# [Task objective]
From the entries below, write out exactly the lines between the line holding "E48Y, with the" and the line holding "The starting design is", inclusive, excluding any pictures.

(Records from a data collection)
************

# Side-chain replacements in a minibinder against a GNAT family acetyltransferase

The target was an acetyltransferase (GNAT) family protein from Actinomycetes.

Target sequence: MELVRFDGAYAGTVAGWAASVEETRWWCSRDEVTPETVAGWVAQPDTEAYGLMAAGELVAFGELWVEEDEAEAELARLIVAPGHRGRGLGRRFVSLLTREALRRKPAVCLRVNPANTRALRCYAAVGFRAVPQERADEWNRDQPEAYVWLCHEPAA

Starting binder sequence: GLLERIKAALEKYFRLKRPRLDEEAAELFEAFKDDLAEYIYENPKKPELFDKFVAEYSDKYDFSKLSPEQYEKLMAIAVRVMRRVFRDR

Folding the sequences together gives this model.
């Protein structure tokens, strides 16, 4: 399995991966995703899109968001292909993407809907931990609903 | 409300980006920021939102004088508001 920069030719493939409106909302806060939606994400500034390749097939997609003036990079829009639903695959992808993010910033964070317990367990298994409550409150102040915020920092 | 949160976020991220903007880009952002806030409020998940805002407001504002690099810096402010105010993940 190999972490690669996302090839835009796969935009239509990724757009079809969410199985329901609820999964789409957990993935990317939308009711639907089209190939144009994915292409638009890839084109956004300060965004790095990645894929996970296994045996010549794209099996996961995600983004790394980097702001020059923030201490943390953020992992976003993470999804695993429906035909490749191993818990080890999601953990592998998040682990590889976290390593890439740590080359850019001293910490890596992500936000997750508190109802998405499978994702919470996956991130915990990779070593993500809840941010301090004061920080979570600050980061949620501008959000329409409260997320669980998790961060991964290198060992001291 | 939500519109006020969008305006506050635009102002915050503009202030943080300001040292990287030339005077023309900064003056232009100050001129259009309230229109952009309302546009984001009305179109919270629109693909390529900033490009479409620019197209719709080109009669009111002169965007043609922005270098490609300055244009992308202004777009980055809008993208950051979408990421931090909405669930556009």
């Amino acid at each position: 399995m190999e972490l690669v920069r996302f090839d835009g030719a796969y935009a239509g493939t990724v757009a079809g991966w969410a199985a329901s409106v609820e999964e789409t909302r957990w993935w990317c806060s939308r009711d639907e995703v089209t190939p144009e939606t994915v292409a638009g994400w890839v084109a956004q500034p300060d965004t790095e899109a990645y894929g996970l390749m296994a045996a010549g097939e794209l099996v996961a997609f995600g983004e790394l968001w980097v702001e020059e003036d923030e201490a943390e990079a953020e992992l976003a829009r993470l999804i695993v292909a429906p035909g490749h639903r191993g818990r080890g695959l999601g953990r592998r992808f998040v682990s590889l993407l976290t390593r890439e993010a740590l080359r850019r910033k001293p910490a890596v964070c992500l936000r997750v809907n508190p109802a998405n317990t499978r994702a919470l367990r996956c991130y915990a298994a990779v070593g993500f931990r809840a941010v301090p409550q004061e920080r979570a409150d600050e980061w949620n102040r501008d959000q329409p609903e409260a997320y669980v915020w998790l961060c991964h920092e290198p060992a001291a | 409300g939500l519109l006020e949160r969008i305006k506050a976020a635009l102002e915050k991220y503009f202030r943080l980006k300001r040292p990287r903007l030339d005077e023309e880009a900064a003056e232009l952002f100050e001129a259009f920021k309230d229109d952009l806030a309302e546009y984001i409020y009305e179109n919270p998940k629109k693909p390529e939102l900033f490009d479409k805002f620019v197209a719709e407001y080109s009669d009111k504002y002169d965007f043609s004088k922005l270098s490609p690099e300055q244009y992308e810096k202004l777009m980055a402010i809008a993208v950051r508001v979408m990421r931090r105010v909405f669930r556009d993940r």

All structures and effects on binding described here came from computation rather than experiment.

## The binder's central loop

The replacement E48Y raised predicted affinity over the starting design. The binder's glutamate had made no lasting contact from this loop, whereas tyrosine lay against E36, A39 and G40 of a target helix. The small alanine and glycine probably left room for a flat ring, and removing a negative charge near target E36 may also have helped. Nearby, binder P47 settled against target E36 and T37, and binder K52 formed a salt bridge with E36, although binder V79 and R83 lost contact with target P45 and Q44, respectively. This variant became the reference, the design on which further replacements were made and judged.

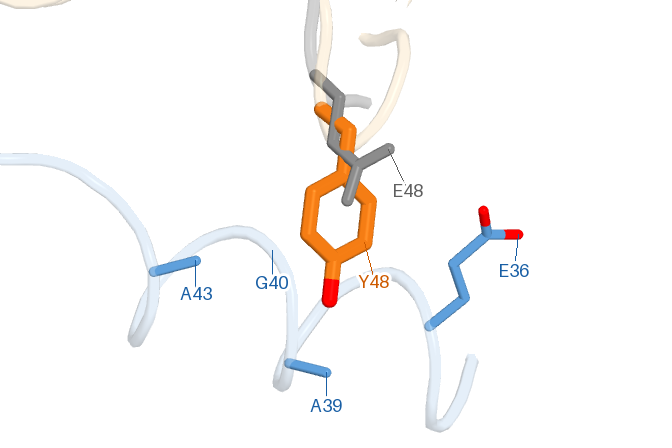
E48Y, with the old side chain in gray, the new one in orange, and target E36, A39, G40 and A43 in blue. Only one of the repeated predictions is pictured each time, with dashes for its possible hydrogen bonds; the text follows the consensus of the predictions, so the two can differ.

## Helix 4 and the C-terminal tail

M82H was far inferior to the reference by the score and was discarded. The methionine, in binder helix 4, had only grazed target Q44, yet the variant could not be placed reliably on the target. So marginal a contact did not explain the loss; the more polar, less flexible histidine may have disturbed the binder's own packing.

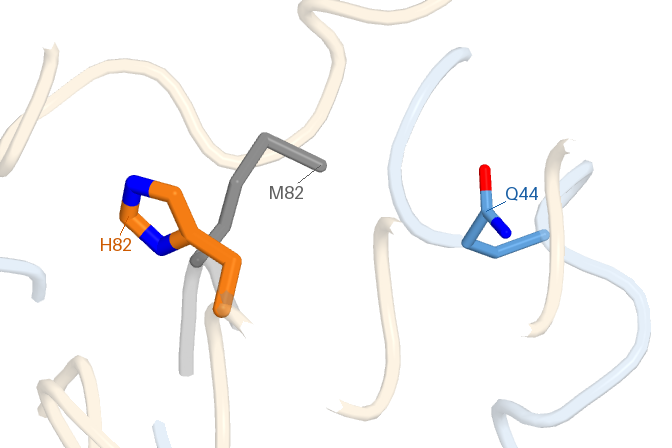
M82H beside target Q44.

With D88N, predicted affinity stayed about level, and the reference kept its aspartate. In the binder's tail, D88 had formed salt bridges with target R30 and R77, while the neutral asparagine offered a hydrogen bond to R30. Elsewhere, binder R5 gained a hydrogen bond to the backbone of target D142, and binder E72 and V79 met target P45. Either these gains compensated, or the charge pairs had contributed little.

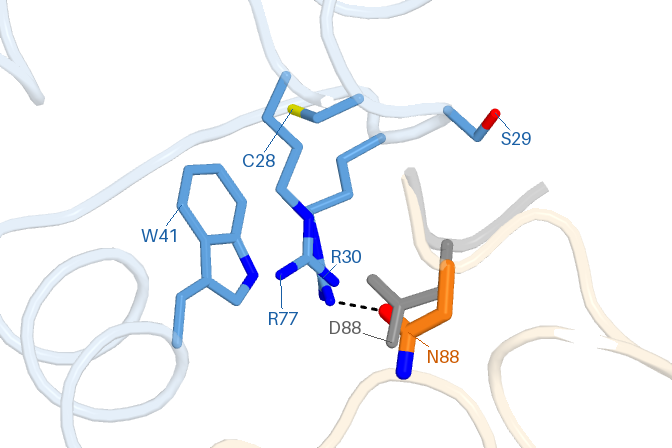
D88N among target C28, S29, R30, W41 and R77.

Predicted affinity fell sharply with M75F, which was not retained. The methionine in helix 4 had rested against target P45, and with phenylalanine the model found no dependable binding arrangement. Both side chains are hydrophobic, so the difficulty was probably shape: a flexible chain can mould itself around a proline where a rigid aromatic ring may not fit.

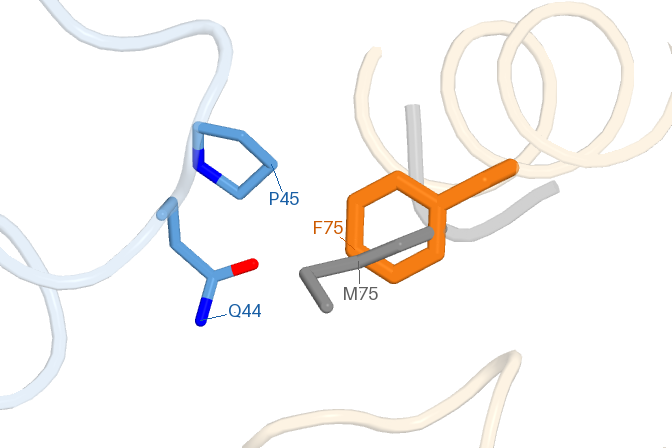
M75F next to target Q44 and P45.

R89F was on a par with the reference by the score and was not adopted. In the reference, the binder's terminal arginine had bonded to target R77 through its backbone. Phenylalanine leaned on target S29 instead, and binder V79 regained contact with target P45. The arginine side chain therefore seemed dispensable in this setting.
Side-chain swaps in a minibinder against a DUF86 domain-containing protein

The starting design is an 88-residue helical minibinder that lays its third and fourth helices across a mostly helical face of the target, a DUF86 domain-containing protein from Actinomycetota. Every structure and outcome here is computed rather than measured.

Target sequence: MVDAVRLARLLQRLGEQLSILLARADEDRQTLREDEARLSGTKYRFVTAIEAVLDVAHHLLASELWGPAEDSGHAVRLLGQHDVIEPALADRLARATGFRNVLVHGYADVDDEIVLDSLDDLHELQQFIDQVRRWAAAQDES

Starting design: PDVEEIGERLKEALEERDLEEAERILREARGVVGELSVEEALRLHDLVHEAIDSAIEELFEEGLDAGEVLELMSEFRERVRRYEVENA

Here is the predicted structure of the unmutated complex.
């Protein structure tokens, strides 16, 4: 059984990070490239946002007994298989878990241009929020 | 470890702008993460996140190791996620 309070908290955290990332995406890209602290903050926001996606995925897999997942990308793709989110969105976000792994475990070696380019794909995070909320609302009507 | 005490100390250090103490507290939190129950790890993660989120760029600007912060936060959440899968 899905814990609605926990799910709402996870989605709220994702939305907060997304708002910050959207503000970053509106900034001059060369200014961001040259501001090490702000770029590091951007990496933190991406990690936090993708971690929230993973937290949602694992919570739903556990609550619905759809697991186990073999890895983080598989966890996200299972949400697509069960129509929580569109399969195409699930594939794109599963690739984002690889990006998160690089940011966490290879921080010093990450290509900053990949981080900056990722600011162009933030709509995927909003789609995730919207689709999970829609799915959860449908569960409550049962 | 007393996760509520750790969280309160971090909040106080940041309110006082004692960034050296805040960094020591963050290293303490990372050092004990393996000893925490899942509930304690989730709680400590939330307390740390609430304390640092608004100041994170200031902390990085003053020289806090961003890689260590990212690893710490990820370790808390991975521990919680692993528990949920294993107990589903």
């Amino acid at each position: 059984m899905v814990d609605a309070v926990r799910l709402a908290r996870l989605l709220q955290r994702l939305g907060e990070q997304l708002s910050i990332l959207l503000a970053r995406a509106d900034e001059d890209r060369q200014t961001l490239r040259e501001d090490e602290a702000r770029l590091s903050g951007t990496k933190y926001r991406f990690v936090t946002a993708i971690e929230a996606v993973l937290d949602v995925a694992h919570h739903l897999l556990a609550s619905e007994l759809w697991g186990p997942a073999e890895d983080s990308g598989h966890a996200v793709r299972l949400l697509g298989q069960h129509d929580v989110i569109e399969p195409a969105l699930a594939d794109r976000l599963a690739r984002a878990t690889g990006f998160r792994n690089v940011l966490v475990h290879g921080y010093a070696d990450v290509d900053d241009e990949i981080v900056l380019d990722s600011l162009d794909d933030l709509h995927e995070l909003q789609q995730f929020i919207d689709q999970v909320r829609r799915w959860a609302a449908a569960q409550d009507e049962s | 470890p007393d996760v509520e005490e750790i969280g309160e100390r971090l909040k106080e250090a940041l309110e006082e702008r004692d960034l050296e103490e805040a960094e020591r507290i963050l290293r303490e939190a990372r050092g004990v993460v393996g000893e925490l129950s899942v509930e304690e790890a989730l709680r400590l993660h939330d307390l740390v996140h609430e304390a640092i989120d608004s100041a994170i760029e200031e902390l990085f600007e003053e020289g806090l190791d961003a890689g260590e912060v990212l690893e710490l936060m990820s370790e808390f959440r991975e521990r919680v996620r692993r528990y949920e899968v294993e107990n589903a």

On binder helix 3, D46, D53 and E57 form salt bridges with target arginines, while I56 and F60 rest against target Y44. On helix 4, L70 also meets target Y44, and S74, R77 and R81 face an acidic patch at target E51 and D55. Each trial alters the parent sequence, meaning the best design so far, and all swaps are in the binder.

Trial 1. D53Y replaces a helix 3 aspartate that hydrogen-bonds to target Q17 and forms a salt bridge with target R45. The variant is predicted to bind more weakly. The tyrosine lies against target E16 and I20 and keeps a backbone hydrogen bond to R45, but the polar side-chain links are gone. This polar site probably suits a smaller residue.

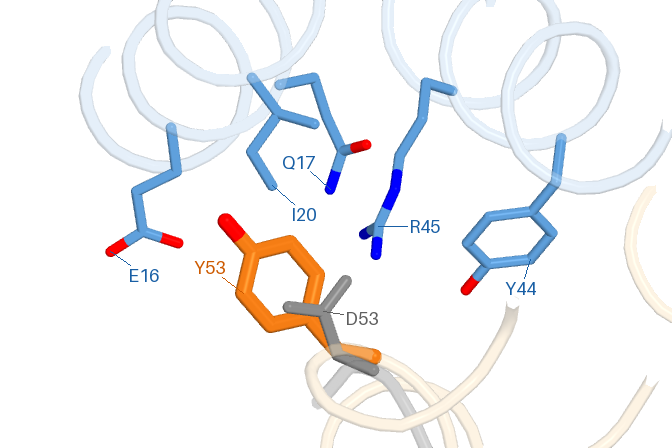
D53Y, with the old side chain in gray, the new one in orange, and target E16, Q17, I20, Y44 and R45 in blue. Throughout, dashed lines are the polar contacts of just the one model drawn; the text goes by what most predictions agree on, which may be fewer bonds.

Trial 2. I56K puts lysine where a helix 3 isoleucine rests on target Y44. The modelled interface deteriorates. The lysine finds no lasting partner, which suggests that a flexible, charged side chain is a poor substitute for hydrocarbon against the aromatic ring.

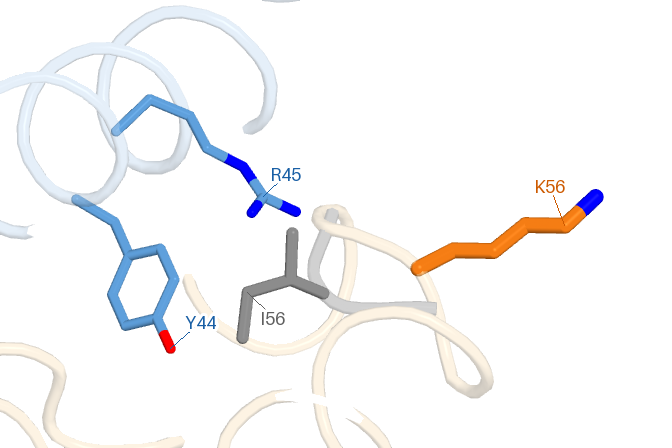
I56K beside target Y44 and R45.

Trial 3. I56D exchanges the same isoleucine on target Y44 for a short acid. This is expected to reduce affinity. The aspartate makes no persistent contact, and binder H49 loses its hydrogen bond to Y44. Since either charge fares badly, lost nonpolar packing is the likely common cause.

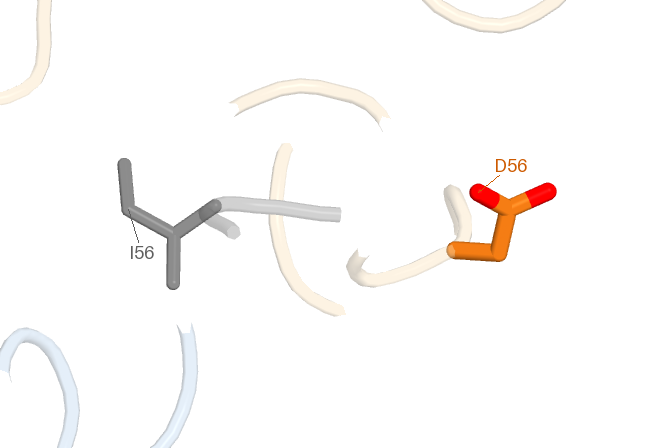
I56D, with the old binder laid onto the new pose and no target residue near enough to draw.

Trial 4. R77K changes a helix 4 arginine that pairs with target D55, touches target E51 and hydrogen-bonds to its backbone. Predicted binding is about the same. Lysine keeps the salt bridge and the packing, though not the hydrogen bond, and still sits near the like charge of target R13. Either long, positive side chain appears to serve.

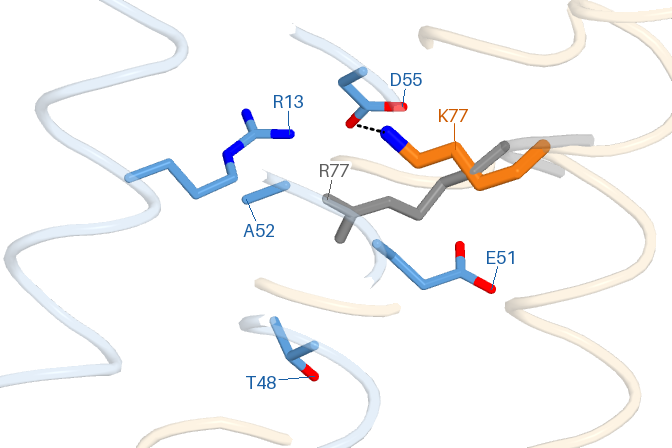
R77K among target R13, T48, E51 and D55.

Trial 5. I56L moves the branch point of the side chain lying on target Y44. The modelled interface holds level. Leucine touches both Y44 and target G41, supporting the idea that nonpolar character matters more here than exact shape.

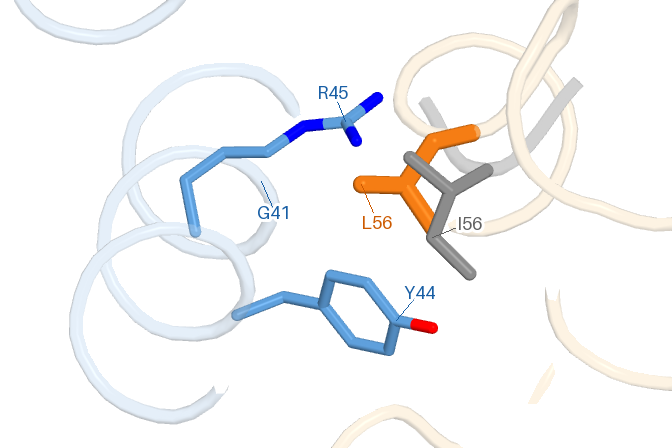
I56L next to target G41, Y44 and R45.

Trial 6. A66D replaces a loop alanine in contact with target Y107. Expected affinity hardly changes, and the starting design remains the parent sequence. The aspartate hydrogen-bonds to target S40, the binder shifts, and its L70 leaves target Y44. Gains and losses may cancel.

************

# [Result of this task]
E48Y, with the old side chain in gray, the new one in orange, and target E36, A39, G40 and A43 in blue. Only one of the repeated predictions is pictured each time, with dashes for its possible hydrogen bonds; the text follows the consensus of the predictions, so the two can differ.

## Helix 4 and the C-terminal tail

M82H was far inferior to the reference by the score and was discarded. The methionine, in binder helix 4, had only grazed target Q44, yet the variant could not be placed reliably on the target. So marginal a contact did not explain the loss; the more polar, less flexible histidine may have disturbed the binder's own packing.

M82H beside target Q44.

With D88N, predicted affinity stayed about level, and the reference kept its aspartate. In the binder's tail, D88 had formed salt bridges with target R30 and R77, while the neutral asparagine offered a hydrogen bond to R30. Elsewhere, binder R5 gained a hydrogen bond to the backbone of target D142, and binder E72 and V79 met target P45. Either these gains compensated, or the charge pairs had contributed little.

D88N among target C28, S29, R30, W41 and R77.

Predicted affinity fell sharply with M75F, which was not retained. The methionine in helix 4 had rested against target P45, and with phenylalanine the model found no dependable binding arrangement. Both side chains are hydrophobic, so the difficulty was probably shape: a flexible chain can mould itself around a proline where a rigid aromatic ring may not fit.

M75F next to target Q44 and P45.

R89F was on a par with the reference by the score and was not adopted. In the reference, the binder's terminal arginine had bonded to target R77 through its backbone. Phenylalanine leaned on target S29 instead, and binder V79 regained contact with target P45. The arginine side chain therefore seemed dispensable in this setting.
Side-chain swaps in a minibinder against a DUF86 domain-containing protein

The starting design is an 88-residue helical minibinder that lays its third and fourth helices across a mostly helical face of the target, a DUF86 domain-containing protein from Actinomycetota. Every structure and outcome here is computed rather than measured.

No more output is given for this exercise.